__WORK ITEM__. If a line includes the word "lies", it belongs in the count; state the total for the data below and add nothing.
========================================
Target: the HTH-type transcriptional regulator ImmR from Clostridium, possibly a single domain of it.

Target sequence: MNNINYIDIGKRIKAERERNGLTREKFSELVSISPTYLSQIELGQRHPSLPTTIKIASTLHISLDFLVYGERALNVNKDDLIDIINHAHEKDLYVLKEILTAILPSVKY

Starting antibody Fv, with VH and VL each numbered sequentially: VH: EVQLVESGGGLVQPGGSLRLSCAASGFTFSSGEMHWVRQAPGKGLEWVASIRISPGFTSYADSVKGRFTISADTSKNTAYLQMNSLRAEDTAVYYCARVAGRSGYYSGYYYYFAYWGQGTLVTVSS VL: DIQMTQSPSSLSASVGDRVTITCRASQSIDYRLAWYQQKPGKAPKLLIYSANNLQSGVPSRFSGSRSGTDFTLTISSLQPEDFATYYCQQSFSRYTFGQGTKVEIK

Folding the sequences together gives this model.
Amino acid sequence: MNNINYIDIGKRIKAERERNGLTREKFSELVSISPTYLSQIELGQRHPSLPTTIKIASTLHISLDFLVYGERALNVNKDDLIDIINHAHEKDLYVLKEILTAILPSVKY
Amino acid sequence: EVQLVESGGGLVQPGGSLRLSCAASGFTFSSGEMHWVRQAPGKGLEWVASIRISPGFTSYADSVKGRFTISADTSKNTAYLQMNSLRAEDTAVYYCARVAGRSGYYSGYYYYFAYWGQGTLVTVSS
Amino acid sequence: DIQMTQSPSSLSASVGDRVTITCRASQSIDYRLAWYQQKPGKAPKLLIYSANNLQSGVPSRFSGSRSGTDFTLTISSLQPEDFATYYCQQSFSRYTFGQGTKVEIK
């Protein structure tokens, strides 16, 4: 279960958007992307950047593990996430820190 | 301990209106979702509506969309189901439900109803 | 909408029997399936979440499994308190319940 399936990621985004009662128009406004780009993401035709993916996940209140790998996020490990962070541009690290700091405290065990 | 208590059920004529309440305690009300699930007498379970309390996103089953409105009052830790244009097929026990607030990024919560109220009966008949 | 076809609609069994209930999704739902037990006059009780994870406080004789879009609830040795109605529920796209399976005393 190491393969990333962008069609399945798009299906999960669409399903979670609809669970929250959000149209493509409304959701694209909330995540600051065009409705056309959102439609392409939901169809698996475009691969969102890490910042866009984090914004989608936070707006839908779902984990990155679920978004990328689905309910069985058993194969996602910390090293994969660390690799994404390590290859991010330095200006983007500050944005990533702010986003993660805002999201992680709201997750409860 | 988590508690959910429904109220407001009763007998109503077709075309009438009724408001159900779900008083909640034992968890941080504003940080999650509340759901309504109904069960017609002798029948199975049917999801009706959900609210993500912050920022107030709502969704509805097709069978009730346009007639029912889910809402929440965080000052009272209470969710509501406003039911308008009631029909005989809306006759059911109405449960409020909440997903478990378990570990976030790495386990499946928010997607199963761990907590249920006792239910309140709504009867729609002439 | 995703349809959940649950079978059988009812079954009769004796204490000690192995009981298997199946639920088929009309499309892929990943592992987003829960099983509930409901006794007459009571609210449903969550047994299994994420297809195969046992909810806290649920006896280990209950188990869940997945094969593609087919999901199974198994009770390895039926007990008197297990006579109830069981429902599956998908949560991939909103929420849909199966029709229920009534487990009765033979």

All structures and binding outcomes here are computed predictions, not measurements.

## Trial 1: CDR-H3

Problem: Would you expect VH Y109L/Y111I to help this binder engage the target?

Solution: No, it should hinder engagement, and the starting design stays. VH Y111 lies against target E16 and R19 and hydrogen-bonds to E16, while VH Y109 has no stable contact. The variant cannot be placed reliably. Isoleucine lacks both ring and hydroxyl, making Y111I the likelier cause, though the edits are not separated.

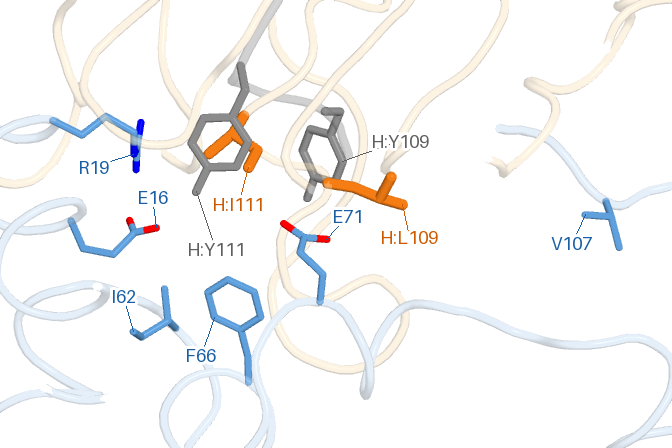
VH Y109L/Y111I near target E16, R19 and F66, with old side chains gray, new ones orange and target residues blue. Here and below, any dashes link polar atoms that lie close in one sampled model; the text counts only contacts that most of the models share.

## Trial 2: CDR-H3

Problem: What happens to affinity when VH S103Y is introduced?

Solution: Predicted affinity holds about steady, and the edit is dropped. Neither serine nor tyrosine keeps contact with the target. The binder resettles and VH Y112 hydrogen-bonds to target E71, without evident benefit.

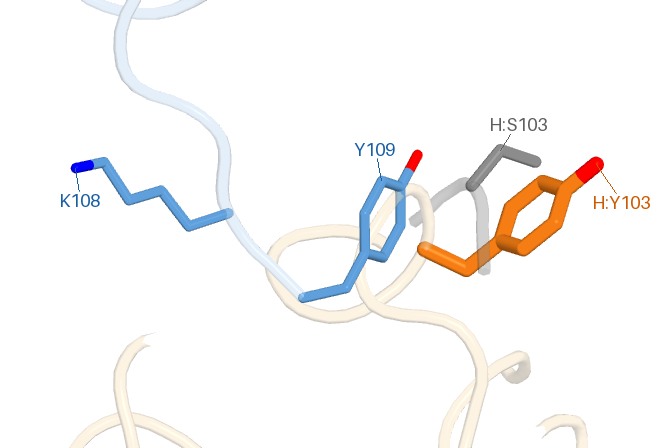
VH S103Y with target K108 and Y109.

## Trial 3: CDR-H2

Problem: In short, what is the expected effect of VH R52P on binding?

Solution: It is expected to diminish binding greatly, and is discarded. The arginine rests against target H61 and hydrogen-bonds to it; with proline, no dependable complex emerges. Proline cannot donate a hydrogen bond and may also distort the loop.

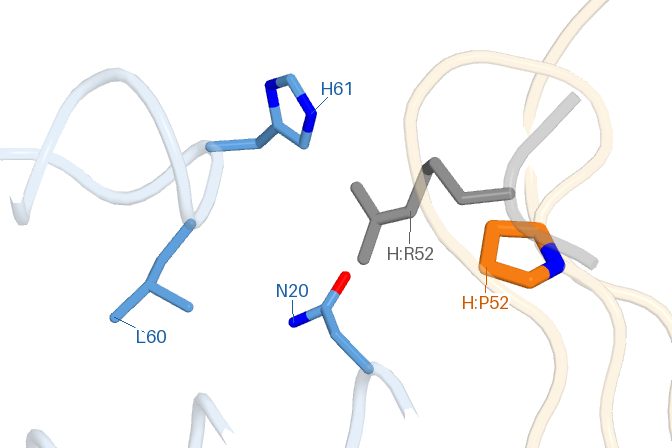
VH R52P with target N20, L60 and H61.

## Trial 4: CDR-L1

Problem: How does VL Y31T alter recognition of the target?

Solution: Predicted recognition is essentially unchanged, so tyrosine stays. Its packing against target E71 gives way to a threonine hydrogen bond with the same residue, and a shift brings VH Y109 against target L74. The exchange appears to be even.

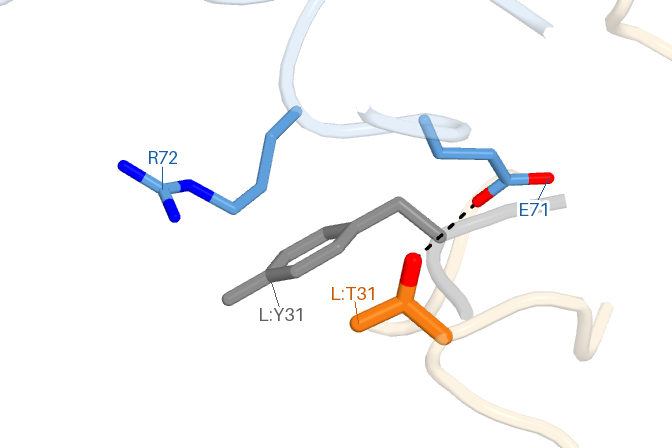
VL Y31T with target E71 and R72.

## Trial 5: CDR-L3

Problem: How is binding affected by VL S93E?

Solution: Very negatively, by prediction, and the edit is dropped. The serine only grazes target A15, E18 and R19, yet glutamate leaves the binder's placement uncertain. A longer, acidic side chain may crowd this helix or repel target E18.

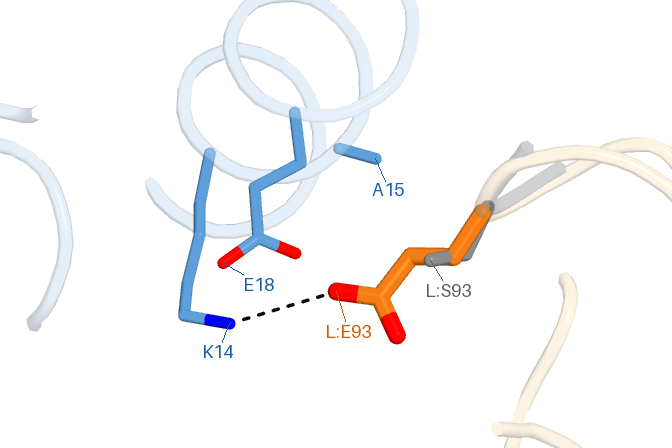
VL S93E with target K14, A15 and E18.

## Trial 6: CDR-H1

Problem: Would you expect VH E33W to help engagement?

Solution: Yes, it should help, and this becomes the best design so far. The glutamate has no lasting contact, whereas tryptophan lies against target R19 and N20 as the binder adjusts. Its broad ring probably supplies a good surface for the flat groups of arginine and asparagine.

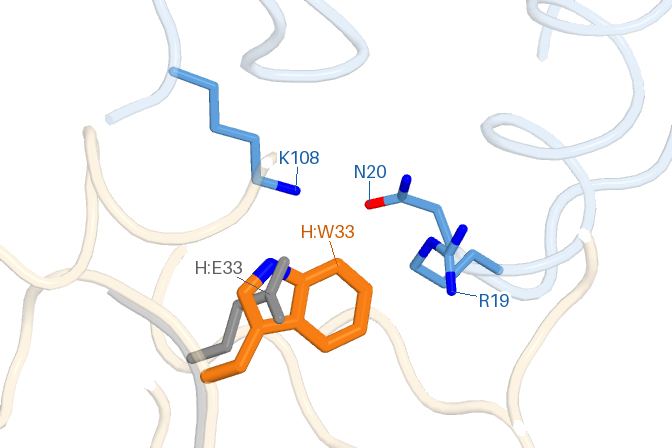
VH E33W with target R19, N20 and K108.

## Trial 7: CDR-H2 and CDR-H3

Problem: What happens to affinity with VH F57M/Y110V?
========================================
__RESULT__. 2